The one and a half hour launch event for the Tesla “Experience Center” will take place on July 15 at the Maker Maxity Mall in Bandra Kurla Complex in Mumbai, according to an event invitation seen by CNBC.

Along with the showroom display, which will feature the company’s cars, Tesla is also likely to officially launch direct sales to Indian customers.

The automaker has had its eye on India for a while and now appears to have stepped up efforts to launch locally.

In April, Tesla boss Elon Musk spoke with Indian Prime Minister Narendra Modi to discuss collaboration in areas including technology and innovation. That same month, the EV-maker’s finance chief said the company has been “very careful” in trying to figure out when to enter the market.

Tesla has no manufacturing operations in India, even though the country’s government is likely keen for the company to establish a factory. Instead the cars sold in India will need to be imported from Tesla’s other manufacturing locations in places like Shanghai, China, and Berlin, Germany.

As Tesla begins sales in India, it will come up against challenges from long-time Chinese rival BYD, as well as local player Tata Motors.
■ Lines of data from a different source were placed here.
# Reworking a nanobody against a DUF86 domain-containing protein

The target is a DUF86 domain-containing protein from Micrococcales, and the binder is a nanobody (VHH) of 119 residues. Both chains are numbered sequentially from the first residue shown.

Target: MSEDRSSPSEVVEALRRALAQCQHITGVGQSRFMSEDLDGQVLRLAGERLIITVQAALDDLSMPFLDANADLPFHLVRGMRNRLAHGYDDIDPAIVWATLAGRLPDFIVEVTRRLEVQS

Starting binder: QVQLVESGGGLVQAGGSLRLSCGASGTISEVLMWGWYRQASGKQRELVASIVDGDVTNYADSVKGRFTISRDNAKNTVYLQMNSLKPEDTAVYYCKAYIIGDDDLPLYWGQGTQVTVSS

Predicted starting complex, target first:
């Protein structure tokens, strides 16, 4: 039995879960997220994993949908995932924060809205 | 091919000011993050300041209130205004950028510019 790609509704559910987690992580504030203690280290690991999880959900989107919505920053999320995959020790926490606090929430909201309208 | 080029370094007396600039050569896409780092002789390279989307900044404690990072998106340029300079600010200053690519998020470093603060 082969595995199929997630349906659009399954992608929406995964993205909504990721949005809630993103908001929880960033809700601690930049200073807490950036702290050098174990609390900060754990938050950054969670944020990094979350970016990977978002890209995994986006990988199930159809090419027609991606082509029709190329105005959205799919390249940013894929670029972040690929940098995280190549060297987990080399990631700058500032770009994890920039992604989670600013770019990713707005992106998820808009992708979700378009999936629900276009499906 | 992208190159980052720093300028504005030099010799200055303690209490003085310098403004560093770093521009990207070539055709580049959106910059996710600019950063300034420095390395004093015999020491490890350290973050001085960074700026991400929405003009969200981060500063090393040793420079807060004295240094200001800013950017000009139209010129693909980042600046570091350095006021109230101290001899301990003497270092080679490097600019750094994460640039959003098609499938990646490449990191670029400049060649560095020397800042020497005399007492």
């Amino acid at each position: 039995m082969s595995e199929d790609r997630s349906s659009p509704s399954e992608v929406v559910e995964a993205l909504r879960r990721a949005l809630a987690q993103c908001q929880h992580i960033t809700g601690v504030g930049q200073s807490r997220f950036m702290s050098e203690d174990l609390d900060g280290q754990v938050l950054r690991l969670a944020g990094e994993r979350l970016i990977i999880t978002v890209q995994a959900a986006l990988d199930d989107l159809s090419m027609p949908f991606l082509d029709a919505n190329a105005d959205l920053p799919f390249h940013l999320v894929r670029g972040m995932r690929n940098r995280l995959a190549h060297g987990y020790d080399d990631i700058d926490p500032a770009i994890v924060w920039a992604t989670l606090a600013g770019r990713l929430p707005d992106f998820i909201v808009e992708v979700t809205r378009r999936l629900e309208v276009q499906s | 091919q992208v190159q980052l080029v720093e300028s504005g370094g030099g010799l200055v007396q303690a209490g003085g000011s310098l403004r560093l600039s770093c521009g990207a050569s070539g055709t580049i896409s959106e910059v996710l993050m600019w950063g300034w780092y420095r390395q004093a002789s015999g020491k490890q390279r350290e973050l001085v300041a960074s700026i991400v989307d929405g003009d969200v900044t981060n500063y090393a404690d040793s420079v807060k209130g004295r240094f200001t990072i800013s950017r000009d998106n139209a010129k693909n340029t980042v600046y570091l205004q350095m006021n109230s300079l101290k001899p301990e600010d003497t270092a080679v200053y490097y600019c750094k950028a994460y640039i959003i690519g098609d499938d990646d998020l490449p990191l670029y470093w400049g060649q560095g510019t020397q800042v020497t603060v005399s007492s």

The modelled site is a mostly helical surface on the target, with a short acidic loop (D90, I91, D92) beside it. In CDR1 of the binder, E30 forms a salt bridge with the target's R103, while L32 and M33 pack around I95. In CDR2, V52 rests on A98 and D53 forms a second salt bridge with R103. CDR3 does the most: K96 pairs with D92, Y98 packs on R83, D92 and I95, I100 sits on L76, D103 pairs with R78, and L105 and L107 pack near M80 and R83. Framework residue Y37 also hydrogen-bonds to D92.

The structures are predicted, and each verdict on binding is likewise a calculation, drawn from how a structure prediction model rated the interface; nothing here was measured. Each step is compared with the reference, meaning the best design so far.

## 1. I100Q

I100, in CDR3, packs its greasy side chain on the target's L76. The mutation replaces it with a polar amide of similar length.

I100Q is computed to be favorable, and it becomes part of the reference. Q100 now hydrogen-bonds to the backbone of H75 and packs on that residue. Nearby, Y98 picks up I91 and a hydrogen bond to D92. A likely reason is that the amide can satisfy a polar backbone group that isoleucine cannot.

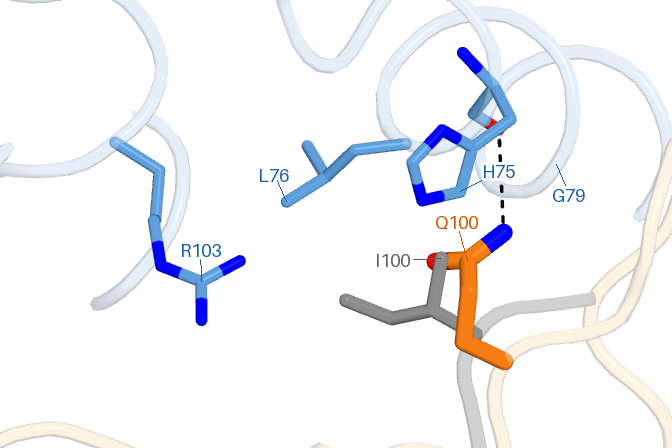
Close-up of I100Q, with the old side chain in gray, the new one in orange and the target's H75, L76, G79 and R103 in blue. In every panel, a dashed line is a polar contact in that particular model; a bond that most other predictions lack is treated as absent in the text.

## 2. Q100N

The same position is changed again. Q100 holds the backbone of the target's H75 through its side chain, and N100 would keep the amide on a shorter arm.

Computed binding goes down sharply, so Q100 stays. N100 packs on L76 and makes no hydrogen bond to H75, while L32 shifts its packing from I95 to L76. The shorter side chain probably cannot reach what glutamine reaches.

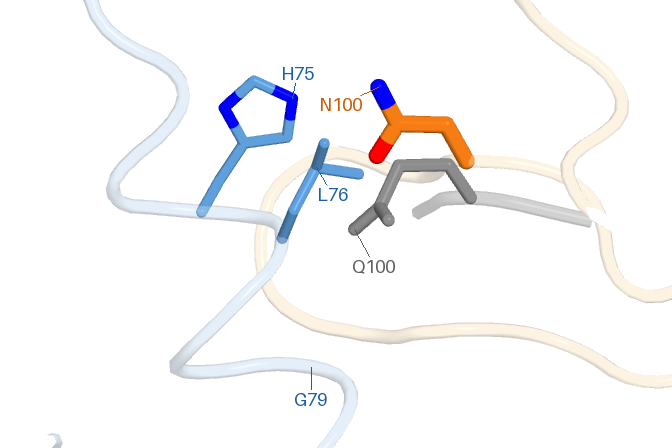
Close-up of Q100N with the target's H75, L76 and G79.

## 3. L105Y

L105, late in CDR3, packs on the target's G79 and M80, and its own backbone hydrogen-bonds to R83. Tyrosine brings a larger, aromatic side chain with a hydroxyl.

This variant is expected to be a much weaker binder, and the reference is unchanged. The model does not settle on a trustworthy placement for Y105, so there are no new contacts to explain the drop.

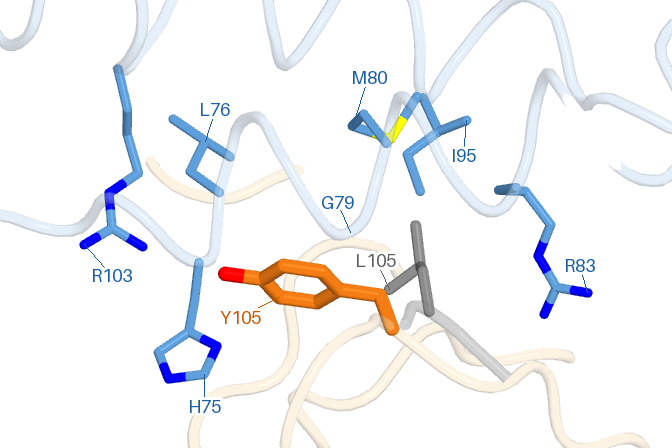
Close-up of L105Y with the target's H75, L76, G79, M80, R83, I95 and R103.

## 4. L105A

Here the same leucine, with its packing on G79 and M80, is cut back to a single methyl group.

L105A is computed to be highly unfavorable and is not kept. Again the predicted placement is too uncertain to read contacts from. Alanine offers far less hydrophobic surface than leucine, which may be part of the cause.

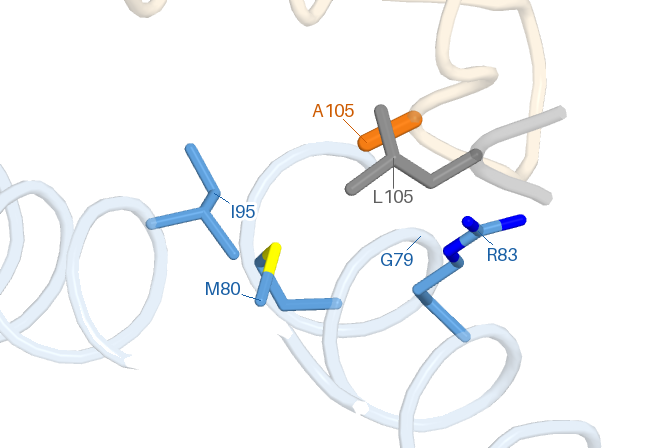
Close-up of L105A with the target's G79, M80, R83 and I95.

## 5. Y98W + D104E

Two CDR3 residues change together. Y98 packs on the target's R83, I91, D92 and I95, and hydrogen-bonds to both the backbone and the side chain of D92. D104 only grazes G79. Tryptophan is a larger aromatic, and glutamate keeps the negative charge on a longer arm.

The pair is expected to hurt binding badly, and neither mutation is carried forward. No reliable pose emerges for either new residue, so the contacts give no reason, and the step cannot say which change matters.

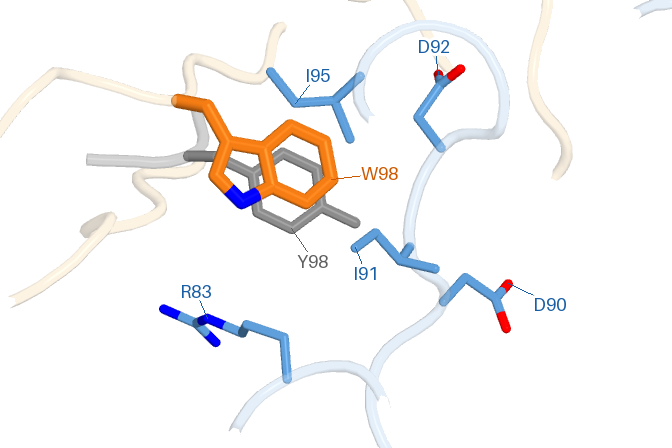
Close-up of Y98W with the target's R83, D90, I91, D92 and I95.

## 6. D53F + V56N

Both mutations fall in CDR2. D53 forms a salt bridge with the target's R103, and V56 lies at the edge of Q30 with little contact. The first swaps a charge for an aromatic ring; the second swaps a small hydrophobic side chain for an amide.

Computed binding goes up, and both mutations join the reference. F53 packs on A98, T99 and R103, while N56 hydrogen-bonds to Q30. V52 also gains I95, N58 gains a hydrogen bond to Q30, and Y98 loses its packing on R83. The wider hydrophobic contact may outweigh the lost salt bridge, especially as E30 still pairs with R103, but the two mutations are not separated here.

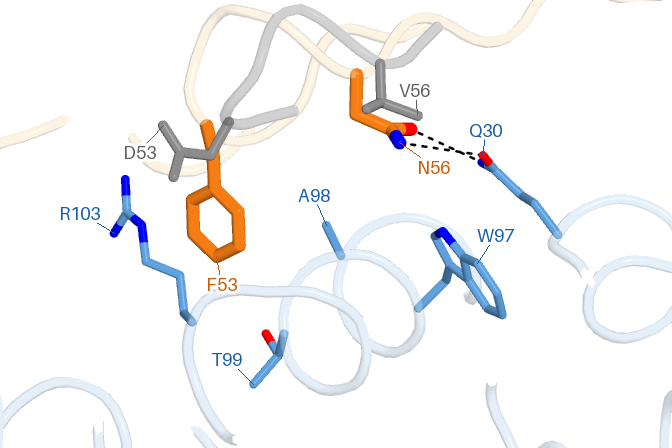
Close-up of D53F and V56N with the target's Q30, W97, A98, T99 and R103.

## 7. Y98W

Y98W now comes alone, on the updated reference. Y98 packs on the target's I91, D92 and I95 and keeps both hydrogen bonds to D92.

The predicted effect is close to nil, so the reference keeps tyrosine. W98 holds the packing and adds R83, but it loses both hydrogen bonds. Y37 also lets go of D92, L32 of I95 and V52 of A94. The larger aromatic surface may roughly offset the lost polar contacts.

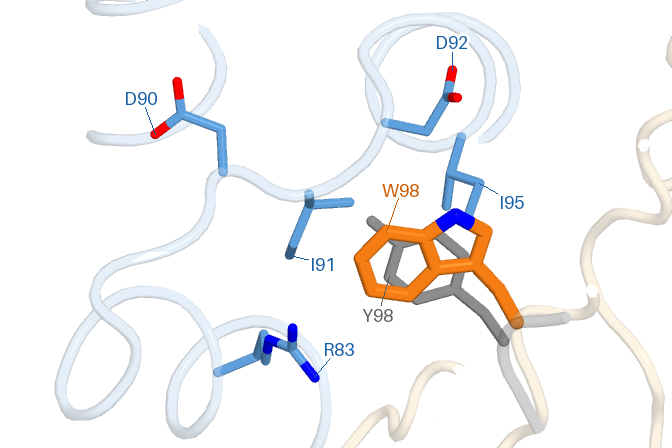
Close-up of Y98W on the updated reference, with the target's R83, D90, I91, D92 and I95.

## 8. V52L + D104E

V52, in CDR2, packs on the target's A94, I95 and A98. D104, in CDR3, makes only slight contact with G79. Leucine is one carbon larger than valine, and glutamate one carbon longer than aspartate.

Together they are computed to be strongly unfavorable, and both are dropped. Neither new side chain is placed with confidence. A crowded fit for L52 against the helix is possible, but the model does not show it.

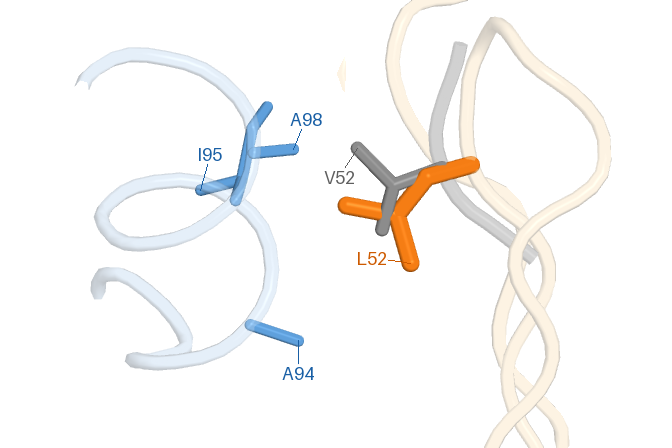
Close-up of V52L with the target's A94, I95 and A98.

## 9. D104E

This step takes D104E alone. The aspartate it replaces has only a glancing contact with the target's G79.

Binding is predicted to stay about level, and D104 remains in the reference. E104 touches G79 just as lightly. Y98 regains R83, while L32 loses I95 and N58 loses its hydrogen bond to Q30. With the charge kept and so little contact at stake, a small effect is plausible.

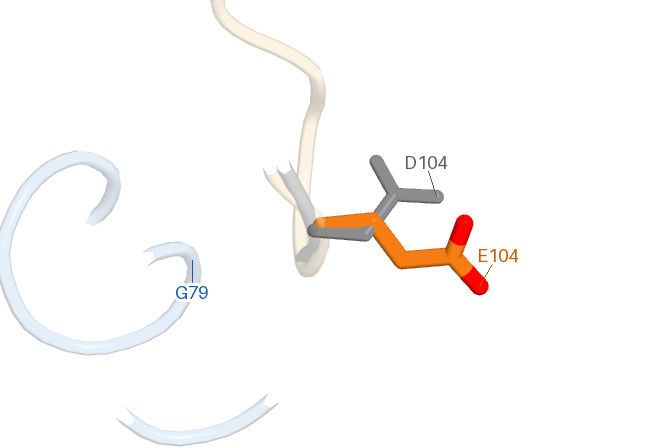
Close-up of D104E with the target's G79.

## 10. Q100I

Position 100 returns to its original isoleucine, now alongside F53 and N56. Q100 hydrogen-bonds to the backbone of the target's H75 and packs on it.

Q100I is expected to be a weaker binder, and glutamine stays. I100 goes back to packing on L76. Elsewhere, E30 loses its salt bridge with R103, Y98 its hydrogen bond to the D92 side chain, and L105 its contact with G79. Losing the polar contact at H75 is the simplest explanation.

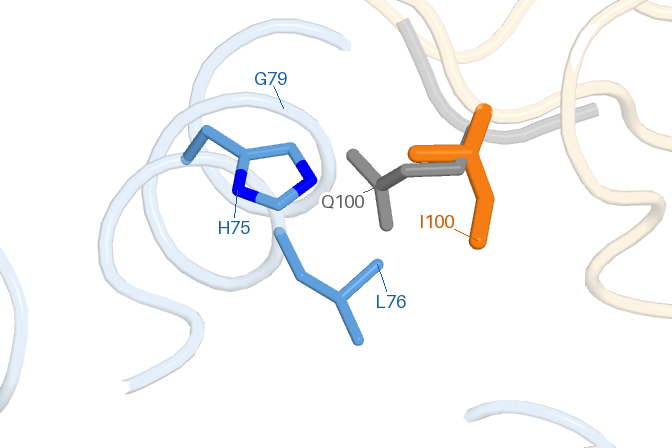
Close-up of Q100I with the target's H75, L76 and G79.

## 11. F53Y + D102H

One potential challenge for Tesla comes by way of India’s import duties on electric vehicles, which stand at around 70%. India has tried to entice investment in the country by offering companies a reduced duty of 15% if they commit to invest $500 million and set up manufacturing locally.

HD Kumaraswamy, India’s minister for heavy industries, told reporters in June that Tesla is “not interested” in manufacturing in the country, according to a Reuters report.

Tesla is looking to recruit roles in Mumbai, job listings posted on LinkedIn . These include advisors working in showrooms, security, vehicle operators to collect data for its Autopilot feature and service technicians.

There are also roles being advertised in the Indian capital of New Delhi, including for store managers. It’s unclear if Tesla is planning to launch a showroom in the city.